UN ARGENTINO EN SAN PABLO

El arquitecto Luís Fingermann, cuenta la extraña sensación de vivir en una San Pablo vacia y violenta.
La Política On Line ofrece aquí el relato electrizante de Luís Fingermann, un prestigioso arquitecto que construyó la reconocida Universidad Estatal de San Pablo (USPI) y que relata como vivió la cinematográfica ola de violencia que vivió la ciudad más grande y rica del Brasil, el pasado martes 16 de mayo.

Por Luís Fingermann

Vivo en San Pablo hace 65 años y nunca he pasado una situación igual. Es usual que cuando algún extranjero viene aquí, nos pregunte como es vivir en una ciudad de 40 millones de personas, donde más de la mitad es pobre "!Esto puede explotar en cualquier momento!", me decía hace tiempo un arquitecto amigo que vino de New York.

Y ese es el paisaje habitual de San Pablo. La sensación de que todo, algún día, podrá explotar. Paradojas del sistema, nos encontramos en uno de los centros industriales más poderosos del planeta, y en uno de los cinco países con mayor desigualdad del planeta.

Ayer en San Pablo era un día húmedo, espeso, y el aire de incertidumbre que se vivió fue indescriptible. Desde muy entrada la mañana, el presagio más temido se hacia realidad: los motines continuaban en las cárceles, y la inseguridad se apoderó de todos los ciudadanos.
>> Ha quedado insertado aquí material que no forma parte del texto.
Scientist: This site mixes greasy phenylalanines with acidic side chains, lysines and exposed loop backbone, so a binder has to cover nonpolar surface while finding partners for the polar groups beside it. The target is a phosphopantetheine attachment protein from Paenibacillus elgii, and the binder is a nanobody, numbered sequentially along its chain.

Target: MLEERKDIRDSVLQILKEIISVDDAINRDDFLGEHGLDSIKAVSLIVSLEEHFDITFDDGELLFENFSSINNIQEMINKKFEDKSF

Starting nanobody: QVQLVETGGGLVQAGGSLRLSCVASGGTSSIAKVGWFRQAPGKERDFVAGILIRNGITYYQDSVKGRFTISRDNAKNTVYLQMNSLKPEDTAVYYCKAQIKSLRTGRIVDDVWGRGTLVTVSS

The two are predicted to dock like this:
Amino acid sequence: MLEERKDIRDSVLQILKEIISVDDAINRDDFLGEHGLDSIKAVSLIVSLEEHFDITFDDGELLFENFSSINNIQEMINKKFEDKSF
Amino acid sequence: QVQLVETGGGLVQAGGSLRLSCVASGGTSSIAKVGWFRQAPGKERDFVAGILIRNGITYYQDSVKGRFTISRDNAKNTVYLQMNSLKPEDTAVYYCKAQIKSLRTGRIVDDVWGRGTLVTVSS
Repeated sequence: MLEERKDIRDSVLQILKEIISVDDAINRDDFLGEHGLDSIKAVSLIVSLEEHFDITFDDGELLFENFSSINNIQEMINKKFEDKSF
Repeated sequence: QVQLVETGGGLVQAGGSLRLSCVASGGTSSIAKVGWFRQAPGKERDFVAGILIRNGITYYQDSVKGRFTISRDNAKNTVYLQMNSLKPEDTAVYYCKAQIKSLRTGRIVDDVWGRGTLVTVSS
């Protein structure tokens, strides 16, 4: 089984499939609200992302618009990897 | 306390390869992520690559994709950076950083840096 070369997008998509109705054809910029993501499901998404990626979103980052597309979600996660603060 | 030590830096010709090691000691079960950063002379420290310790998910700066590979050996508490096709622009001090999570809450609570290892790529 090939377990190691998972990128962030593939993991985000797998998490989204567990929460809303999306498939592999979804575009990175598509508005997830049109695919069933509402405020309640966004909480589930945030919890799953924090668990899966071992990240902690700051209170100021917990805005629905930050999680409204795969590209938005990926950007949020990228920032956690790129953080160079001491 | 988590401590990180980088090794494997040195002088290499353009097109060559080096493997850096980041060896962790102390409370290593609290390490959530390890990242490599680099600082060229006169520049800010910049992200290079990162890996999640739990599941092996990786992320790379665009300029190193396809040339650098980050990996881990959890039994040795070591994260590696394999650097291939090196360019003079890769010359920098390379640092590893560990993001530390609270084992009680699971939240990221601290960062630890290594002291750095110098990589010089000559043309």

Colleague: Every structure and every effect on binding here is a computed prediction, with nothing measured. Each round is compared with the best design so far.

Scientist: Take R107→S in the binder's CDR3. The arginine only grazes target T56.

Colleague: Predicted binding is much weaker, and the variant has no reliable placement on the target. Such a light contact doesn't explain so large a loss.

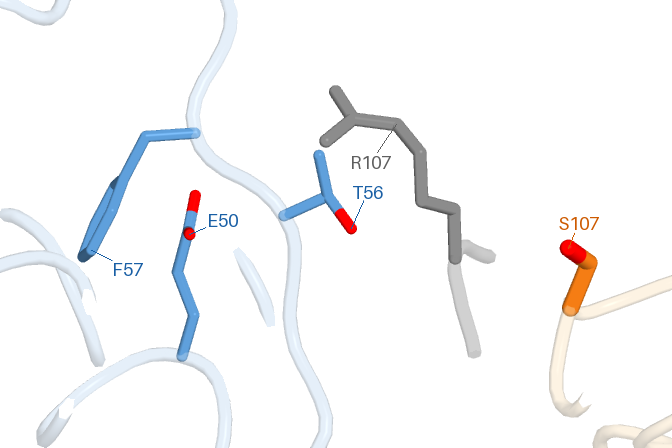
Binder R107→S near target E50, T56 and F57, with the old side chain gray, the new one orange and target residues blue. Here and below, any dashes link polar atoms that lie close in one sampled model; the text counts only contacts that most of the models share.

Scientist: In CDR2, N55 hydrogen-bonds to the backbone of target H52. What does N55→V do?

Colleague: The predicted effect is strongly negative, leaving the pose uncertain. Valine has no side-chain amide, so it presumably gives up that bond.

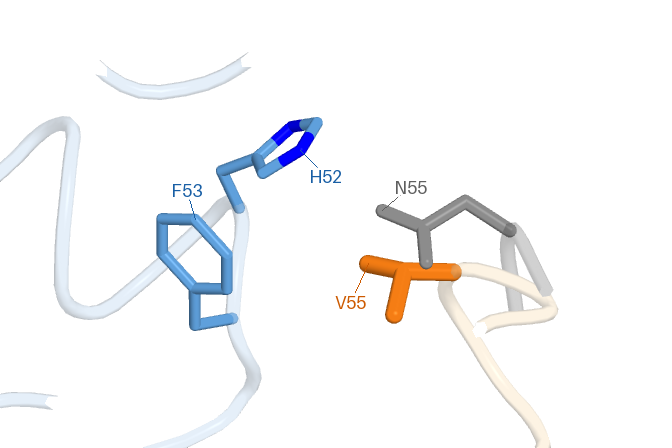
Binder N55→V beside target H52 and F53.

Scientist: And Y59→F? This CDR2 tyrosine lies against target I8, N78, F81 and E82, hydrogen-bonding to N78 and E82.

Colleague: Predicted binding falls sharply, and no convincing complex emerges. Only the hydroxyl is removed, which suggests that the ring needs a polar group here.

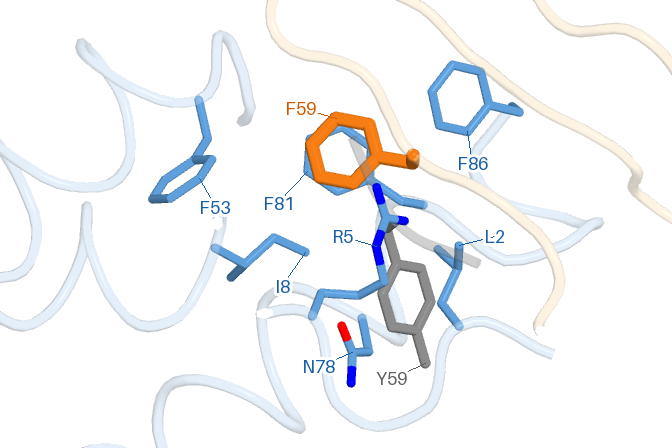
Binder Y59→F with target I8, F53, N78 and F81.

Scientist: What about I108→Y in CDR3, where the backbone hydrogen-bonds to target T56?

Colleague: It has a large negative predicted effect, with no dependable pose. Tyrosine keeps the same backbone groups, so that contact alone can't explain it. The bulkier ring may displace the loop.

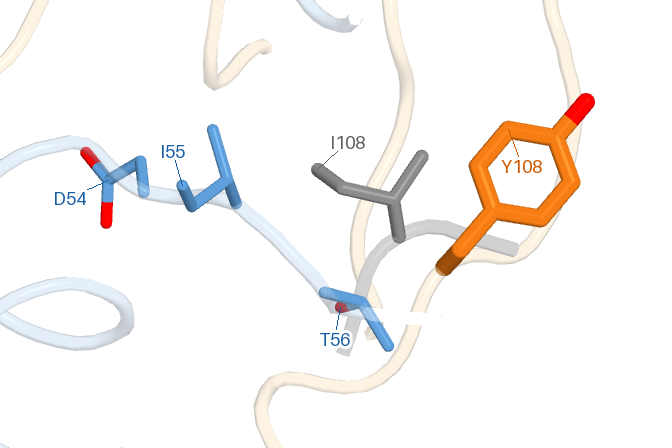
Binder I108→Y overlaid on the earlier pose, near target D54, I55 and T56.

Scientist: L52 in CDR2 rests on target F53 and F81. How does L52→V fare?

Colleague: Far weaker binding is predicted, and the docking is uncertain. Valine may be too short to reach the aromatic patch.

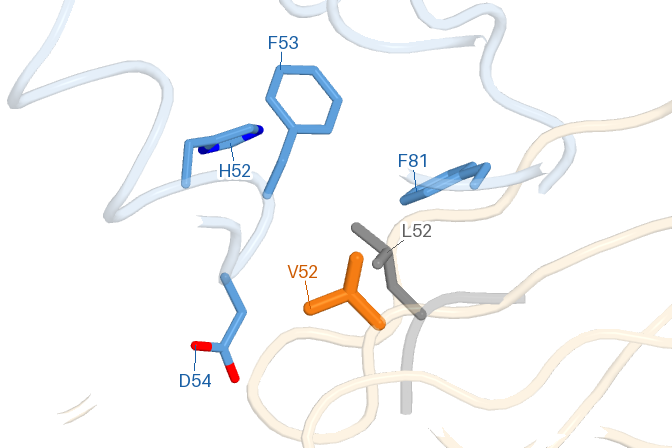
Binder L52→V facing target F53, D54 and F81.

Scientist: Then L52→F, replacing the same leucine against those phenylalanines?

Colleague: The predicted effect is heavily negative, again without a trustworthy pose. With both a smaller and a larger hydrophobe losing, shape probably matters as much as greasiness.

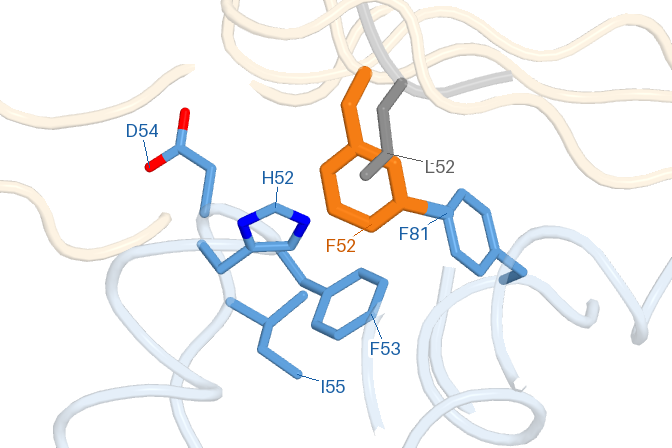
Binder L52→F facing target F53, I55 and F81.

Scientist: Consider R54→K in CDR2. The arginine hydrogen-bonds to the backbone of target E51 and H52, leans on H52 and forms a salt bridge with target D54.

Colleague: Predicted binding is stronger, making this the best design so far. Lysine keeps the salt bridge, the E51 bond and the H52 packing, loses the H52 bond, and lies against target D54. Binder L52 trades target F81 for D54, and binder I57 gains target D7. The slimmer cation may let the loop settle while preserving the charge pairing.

Sabemos que el efecto cadena corre con velocidad fantasmal, y que las noticias hablaban del "éxito de los vándalos", "de un plan perfecto", lo cual no hacía más que estimular las acciones de estos grupos. Tratan de reducir todo el temible Primer Comando de la Capital (PCC) los cuales seguramente habrán iniciado este desbande, pero hay miles de pequeños grupos armados, que estarán siendo sacudidos por las noticias, y alentadas para actuar.

Hubieron más de 80 muertos en estos tres días, motines centenarios en diversas cárceles con datos que nunca conoceremos con precisión, un transporte público casi paralizado por el temor a que los incendien - solo ayer quemaron más de 50-, lo que en esta ciudad dinámica, esquizofrenica y vigorosa implicó ayer vivir bajo un silencio sepulcral.
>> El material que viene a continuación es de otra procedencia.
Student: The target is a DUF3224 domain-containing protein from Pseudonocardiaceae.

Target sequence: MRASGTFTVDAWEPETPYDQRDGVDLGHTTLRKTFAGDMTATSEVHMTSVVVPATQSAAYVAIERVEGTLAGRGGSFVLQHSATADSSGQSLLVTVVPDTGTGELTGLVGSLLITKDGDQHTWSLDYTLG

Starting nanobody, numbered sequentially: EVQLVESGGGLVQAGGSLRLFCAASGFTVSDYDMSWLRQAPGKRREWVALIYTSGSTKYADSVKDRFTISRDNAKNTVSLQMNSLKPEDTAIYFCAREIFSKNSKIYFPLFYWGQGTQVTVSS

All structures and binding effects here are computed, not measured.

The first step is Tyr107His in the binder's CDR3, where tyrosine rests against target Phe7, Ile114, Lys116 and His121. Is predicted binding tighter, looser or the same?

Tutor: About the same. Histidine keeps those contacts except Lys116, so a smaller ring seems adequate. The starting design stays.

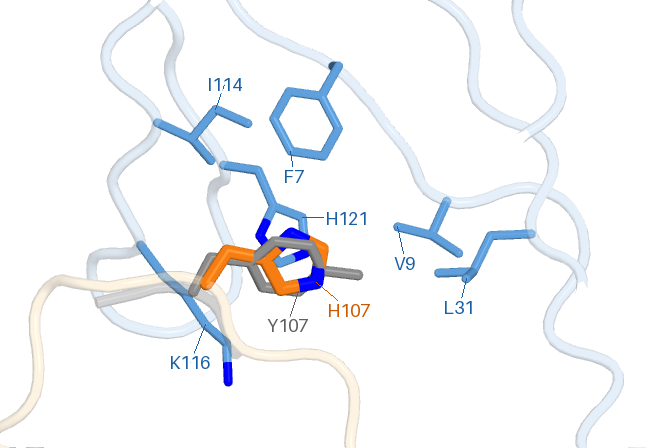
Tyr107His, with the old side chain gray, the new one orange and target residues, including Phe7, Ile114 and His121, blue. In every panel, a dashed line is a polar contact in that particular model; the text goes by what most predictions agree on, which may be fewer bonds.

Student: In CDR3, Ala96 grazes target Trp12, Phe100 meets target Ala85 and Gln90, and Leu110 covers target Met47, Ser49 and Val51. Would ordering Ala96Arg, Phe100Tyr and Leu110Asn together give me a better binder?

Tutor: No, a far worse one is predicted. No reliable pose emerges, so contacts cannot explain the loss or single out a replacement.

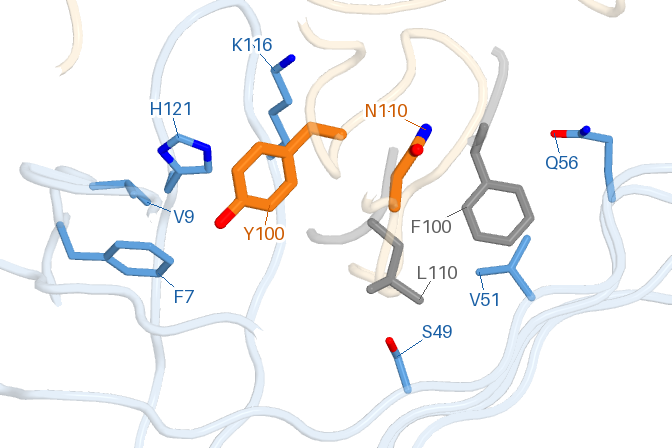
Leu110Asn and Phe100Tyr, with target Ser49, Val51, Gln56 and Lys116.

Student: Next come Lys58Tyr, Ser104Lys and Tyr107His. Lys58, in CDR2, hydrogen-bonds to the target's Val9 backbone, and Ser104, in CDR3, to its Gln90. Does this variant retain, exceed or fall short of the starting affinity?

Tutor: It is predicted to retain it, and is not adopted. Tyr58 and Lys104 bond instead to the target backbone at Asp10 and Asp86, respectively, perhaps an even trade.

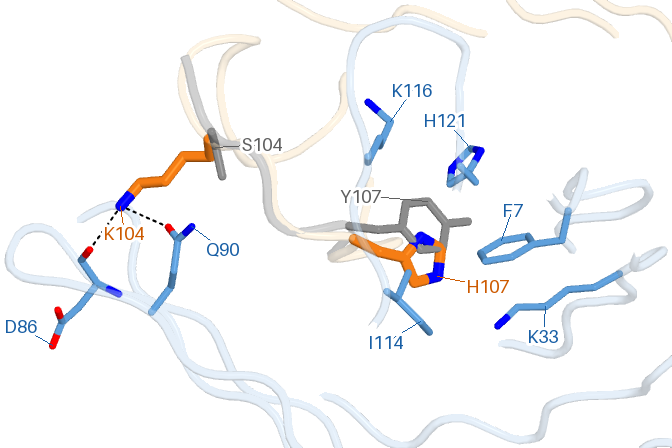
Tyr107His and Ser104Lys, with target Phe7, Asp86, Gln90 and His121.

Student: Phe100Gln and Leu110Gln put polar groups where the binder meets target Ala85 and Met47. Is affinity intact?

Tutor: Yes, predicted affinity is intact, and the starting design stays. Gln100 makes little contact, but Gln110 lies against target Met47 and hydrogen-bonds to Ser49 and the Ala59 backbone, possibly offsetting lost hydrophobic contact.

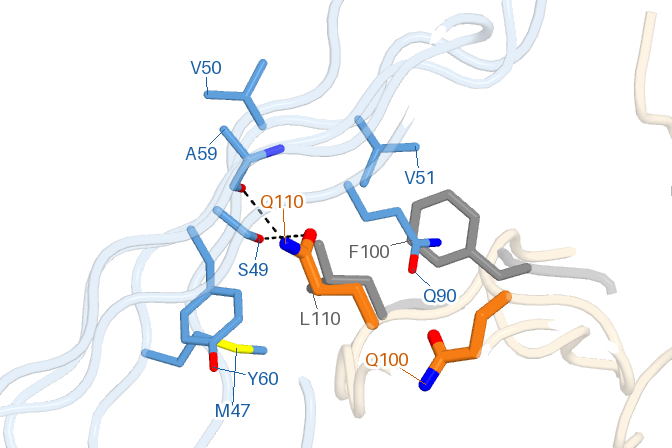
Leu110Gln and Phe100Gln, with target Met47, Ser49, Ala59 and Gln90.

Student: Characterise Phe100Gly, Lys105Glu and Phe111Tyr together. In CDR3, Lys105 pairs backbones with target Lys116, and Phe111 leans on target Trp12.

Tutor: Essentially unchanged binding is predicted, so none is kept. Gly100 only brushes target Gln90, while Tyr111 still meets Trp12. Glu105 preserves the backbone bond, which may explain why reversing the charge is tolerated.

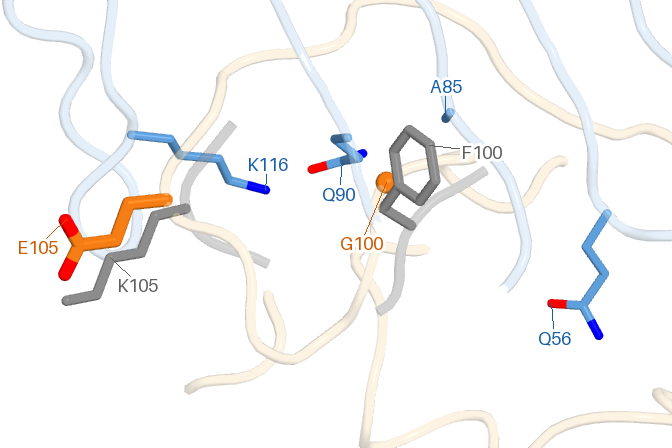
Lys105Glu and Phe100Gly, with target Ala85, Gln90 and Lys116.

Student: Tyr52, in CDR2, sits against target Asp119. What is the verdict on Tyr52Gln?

Calles vacías, colegios sin alumnos, miradas extrañas entre vecinos, cada cuadra se transitaba con el riesgo de ser atacado y formar parte de esos números fríos que hoy aparecen en los diarios.

Luego de dejar a mis tres hijos en casa, fui a la Avenida Paulista, la más importante de aquí, donde se despliega el centro financiero de San Pablo. La bolsa de valores estaba cerrada desde bien entrado el mediodía, las oficinas sin gente y la población en los bancos sacando dinero por precaución o ingenuidad, pero en cantidades inusuales.

En Brasil vivimos acostumbrados a esta sensación de control inexplicable. Somos 40 millones, y vivimos expuestos a la violencia y a la criminalidad. Pero, sin embargo, tratamos de mantener una vida abierta, caminando con tranquilidad, sin vivir enjaulados en autos blindados, ni enviar a nuestros hijos al colegio con seguridad privada. Eso intentamos, al menos.

Pero, días como estos, no hacen más que nublar nuestras mentes. Estamos en una ciudad sitiada, donde todo parece posible, y el silencio que muchas veces es paz y tranquilidad, aquí se vive como un acto inexplicable: una San Pablo vacía y sin bullicio es fisonómicamente otro sitio, otro lugar, en el cual no quiero vivir.